Tuesday, July 17, 2018

shhhh....science and self-defense can be friends...really...it's okay-



Who knew neurobiology would tell us how intensely Fubar'd the martial arts  & self-defense world can be? Let's find out...

An article by neurobiologist James Platt in Scientific American pulls together a handful of research findings to point out something I think a lot of people have come to understand somewhat intuitively: the more diverse your social network, the healthier you are. Across the board. Not just physical well-being but cognitive and emotional as well. No longer ground-breaking information, that.

What Platt goes on to point at though is cool, fascinating, interesting, and should bring us (the collective SD industry) to task. He highlights how the diversity of the social network carries a strong correlation to our capacity for decision-making and problem solving.

Meaning the more diverse the network - the better we are at those things. Being an information broker makes your brain function better. Information brokers are people who interact in a cross-cultural social system. Adolescents who have friends on the football team, in orchestra, drama club and choir are not only happier, healthier and better users of their own brains...but they are also part of the information superhighway.

If all your friends know each other, then the ideas you talk about and the skills you use for conflict management between people (and in your own internal struggles) are more homogenous and this is not all that awesome.

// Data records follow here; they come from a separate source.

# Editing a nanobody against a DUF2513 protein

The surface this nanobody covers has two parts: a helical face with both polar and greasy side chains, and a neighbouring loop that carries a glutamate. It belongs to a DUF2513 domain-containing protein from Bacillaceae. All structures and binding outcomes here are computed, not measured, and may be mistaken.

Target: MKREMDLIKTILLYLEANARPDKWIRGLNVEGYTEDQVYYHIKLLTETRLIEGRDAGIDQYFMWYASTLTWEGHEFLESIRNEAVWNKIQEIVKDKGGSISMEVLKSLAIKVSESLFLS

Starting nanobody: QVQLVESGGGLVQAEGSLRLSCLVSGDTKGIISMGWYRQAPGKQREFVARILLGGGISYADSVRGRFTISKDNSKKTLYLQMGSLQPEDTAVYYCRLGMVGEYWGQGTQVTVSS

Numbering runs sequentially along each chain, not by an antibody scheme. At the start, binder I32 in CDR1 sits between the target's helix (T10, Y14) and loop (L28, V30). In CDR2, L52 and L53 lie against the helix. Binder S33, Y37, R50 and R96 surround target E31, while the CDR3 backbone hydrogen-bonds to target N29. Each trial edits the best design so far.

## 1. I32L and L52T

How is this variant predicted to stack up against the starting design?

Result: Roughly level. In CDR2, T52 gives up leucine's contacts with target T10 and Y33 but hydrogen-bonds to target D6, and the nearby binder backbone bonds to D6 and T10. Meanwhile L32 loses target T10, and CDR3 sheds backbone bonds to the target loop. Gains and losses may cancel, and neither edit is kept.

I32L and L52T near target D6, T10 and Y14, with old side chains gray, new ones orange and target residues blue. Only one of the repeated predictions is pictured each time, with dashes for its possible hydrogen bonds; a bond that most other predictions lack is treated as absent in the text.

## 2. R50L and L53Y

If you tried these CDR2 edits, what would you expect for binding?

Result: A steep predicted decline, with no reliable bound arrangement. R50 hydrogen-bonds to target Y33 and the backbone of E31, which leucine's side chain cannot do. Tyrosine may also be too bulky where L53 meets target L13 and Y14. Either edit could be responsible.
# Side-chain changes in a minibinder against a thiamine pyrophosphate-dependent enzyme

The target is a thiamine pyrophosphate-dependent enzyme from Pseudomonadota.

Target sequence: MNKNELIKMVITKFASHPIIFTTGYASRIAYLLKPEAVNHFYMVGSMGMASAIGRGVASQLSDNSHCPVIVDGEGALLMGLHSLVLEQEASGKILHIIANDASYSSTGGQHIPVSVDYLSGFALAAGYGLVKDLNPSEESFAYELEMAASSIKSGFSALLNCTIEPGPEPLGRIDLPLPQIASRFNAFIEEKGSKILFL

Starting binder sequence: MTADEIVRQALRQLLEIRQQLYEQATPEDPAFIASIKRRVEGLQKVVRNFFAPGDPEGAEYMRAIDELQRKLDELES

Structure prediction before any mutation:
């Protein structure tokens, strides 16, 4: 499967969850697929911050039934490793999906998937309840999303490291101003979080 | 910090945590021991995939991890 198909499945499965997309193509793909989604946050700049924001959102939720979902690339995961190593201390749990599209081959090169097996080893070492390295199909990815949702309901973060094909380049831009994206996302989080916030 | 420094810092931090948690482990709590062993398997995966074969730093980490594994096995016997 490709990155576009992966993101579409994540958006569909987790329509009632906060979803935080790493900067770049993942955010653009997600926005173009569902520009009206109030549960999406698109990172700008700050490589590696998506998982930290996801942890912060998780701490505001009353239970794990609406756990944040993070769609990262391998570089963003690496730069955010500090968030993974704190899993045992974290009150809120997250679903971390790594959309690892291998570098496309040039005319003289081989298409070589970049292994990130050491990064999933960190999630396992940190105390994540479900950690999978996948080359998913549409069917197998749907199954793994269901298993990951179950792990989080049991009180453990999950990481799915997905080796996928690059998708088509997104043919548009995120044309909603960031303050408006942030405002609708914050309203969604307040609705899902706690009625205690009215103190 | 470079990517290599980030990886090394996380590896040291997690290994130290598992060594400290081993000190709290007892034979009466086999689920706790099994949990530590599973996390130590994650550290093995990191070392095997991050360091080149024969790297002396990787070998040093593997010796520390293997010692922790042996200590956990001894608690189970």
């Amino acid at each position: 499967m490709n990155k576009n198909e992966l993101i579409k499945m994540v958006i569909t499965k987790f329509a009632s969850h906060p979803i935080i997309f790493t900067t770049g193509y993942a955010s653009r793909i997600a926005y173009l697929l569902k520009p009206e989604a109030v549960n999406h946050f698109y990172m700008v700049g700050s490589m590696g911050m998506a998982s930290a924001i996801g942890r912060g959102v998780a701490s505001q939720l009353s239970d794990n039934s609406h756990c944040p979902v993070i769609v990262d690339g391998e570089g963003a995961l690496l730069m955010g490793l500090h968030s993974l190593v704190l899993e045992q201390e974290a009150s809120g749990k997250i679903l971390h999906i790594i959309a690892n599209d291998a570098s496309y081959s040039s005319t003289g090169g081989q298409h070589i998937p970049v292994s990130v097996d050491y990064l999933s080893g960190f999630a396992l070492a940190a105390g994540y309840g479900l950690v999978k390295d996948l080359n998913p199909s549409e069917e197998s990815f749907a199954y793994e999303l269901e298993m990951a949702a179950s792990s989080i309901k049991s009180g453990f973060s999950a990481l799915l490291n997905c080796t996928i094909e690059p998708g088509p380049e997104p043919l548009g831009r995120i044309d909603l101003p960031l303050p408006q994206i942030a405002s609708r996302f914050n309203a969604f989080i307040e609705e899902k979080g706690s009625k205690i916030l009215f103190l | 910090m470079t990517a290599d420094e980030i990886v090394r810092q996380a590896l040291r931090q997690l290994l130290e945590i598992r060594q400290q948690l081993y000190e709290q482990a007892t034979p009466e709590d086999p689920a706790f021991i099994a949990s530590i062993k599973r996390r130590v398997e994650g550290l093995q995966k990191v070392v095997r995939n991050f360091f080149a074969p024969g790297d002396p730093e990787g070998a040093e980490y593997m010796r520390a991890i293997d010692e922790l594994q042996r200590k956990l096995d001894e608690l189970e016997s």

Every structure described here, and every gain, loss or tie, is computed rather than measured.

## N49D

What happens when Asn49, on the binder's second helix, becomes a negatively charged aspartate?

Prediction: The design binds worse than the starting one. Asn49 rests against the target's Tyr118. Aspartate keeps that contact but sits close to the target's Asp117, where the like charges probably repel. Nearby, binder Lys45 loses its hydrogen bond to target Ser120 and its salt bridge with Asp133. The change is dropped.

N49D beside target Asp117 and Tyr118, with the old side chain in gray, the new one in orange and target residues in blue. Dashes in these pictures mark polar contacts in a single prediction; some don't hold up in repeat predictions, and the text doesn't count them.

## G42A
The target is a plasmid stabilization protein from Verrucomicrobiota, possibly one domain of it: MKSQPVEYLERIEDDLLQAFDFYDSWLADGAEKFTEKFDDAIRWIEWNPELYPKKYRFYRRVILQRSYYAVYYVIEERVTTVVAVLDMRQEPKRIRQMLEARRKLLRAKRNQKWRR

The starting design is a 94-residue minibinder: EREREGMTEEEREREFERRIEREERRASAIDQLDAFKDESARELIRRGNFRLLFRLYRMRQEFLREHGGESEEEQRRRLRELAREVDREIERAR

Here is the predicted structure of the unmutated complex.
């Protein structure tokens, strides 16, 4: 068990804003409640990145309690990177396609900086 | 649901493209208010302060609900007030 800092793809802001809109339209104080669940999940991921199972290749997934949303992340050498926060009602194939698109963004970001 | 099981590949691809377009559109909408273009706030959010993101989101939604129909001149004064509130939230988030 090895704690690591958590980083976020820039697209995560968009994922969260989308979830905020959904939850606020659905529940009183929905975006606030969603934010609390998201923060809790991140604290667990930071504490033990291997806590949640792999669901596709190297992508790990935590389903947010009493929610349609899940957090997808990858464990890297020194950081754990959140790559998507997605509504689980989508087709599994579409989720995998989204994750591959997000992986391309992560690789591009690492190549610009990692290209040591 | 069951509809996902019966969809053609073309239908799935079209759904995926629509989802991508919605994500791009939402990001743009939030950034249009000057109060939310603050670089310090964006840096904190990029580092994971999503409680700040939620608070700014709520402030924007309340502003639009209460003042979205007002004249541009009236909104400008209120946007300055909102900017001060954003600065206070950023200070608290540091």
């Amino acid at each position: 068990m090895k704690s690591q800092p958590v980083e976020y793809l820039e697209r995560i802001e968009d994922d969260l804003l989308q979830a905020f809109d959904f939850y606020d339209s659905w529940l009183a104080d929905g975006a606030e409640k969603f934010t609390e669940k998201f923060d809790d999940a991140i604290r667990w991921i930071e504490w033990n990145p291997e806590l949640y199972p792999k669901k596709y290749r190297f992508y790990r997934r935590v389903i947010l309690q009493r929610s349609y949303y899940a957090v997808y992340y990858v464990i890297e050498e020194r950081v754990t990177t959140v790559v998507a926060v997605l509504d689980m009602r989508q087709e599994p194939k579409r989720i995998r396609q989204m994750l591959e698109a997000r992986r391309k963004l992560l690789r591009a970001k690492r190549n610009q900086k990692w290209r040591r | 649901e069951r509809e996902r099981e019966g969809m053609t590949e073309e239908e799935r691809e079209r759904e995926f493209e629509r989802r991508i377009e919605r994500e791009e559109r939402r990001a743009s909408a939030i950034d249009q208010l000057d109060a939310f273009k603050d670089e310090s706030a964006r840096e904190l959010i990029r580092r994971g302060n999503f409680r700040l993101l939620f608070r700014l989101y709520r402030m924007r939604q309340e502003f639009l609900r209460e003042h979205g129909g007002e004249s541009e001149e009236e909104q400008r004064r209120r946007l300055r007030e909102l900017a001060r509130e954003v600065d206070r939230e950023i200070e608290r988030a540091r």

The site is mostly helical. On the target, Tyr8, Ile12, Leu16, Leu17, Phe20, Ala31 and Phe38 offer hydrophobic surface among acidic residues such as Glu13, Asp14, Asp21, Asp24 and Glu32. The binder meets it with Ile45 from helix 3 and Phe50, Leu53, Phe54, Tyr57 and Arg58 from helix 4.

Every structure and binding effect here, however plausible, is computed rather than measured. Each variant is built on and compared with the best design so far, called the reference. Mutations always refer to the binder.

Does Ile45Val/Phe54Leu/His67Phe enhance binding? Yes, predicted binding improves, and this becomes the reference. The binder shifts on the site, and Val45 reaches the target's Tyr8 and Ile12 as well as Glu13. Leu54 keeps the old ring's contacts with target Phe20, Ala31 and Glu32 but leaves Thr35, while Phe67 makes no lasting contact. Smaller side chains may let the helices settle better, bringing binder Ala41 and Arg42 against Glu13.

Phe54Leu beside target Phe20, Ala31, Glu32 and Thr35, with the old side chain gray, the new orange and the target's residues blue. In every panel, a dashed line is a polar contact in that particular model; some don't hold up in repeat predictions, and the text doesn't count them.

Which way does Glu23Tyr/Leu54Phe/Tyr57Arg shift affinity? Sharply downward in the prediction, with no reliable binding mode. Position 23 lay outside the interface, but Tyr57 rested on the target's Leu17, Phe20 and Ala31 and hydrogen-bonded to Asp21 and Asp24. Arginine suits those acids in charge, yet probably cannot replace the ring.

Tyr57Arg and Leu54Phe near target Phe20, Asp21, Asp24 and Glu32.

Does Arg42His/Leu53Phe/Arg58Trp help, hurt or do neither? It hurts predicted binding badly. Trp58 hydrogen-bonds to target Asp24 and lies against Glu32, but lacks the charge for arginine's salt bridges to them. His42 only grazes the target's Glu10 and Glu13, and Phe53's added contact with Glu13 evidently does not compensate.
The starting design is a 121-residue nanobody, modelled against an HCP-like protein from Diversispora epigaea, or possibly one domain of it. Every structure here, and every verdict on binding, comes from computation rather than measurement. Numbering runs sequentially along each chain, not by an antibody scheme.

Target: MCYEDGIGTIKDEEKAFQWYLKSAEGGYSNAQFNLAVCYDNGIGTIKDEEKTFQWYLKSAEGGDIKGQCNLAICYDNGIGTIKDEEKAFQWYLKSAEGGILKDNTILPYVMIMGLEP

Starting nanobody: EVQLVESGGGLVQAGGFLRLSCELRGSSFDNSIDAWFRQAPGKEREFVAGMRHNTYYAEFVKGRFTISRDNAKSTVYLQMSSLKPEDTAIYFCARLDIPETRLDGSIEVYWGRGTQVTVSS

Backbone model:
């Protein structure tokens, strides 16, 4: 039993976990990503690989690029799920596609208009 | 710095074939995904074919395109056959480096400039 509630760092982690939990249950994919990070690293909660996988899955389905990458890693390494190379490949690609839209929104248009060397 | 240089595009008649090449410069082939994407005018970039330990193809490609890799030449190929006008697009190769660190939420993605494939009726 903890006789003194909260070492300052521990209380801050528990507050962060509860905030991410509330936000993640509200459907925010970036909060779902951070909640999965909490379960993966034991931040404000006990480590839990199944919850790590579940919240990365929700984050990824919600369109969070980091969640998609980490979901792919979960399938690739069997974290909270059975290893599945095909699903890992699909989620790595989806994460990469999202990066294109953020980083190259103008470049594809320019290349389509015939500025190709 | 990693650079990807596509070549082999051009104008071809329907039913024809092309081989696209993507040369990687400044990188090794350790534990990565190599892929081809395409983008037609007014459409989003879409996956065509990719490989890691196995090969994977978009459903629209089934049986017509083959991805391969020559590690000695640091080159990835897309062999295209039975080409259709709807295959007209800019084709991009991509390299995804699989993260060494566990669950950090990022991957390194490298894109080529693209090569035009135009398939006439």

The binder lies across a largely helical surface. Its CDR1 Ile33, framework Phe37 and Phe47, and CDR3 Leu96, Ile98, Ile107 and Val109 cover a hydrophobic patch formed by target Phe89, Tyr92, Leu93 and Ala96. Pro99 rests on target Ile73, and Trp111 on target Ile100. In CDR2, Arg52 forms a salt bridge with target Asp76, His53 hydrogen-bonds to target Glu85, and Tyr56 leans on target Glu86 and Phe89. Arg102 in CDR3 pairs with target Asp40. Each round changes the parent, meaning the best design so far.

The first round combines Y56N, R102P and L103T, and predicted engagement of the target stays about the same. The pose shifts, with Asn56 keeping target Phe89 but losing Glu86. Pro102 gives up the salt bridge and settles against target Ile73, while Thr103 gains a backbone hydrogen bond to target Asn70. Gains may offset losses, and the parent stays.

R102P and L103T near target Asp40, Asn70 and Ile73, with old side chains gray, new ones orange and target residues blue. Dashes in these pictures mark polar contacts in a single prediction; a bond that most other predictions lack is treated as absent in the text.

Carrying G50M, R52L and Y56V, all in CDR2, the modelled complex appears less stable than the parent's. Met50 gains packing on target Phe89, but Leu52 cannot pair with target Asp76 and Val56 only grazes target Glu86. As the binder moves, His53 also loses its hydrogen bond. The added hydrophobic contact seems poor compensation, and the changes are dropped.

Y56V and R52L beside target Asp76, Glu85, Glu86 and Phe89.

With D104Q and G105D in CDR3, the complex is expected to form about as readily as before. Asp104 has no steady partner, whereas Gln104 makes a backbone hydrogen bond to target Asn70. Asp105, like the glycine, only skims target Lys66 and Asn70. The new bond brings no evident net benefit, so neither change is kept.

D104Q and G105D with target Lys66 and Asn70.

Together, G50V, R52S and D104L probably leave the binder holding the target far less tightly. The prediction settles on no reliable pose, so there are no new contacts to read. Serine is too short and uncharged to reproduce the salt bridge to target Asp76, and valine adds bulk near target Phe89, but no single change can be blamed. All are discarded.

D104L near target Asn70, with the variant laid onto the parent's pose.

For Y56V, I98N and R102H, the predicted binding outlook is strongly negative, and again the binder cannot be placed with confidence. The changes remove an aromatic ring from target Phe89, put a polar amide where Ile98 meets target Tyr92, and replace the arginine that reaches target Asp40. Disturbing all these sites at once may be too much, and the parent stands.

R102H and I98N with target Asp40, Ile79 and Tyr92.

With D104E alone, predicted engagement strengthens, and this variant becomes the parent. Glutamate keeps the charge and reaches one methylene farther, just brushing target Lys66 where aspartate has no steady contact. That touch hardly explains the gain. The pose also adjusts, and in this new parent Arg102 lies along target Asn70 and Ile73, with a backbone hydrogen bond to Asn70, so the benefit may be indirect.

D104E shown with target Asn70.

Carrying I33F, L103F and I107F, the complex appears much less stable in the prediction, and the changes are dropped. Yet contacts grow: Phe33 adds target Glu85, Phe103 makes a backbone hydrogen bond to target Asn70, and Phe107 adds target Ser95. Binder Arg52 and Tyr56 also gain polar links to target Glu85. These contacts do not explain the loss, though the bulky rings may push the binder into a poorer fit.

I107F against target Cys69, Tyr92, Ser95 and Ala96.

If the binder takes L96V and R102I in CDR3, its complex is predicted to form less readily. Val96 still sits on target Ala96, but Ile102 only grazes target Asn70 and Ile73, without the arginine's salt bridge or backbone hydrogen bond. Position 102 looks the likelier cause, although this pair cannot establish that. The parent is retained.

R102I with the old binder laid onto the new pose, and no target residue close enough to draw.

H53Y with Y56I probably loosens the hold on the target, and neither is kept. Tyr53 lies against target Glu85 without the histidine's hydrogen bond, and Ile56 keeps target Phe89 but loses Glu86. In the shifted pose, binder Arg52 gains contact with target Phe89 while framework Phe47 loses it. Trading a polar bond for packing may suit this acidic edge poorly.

When we cross pollinate we are stronger for it. We are more effective in our personal health/well-being and we are more useful to our communities.

Conversely, the martial industry is intensely protectively tribal. One of the Gracies is on record saying that if you train with him and then go down the street and train with someone else teaching similar stuff you have committed a profound act of betrayal and one of the deepest violations of relationship.

He's not the only one holding this belief.

There are plenty of martial organizations who make it clear "if you train with us, you are not to train with anyone else who teaches what we teach". This edict intensifies if you are an instructor; to the point that if you associate with other organizations of similar skills you will be kicked out of your present association.

Compare this to Platt's summary of findings and we arrive here:

If you teach or train in our organization you must avoid becoming an information broker. Your ability to nurture your own neurobiological diversity must remain limited, keeping your problem-solving skills hobbled and your community usefulness limited as it applies to our industry and associated skills.

The monkey brain says protect the tribe. Protect the uniqueness, the skills identifying one tribe from the other must be held in isolation from the Other tribes to maintain the identity of our own.

Evolution says pfffffttt! Go be an information broker, it's fundamentally better for everyone involved.

Note: our neurobiology has also evolved to automatically Other humans who appear overtly different from one another. That being said, above all else, we are not our confined to the limitations of our neurons in either direction. We can devolve to limited, homogenous networks and with it a static set of functional problem-solving and we can evolve to limit the degree to which we look at people and say "because you are different than me, you are bad".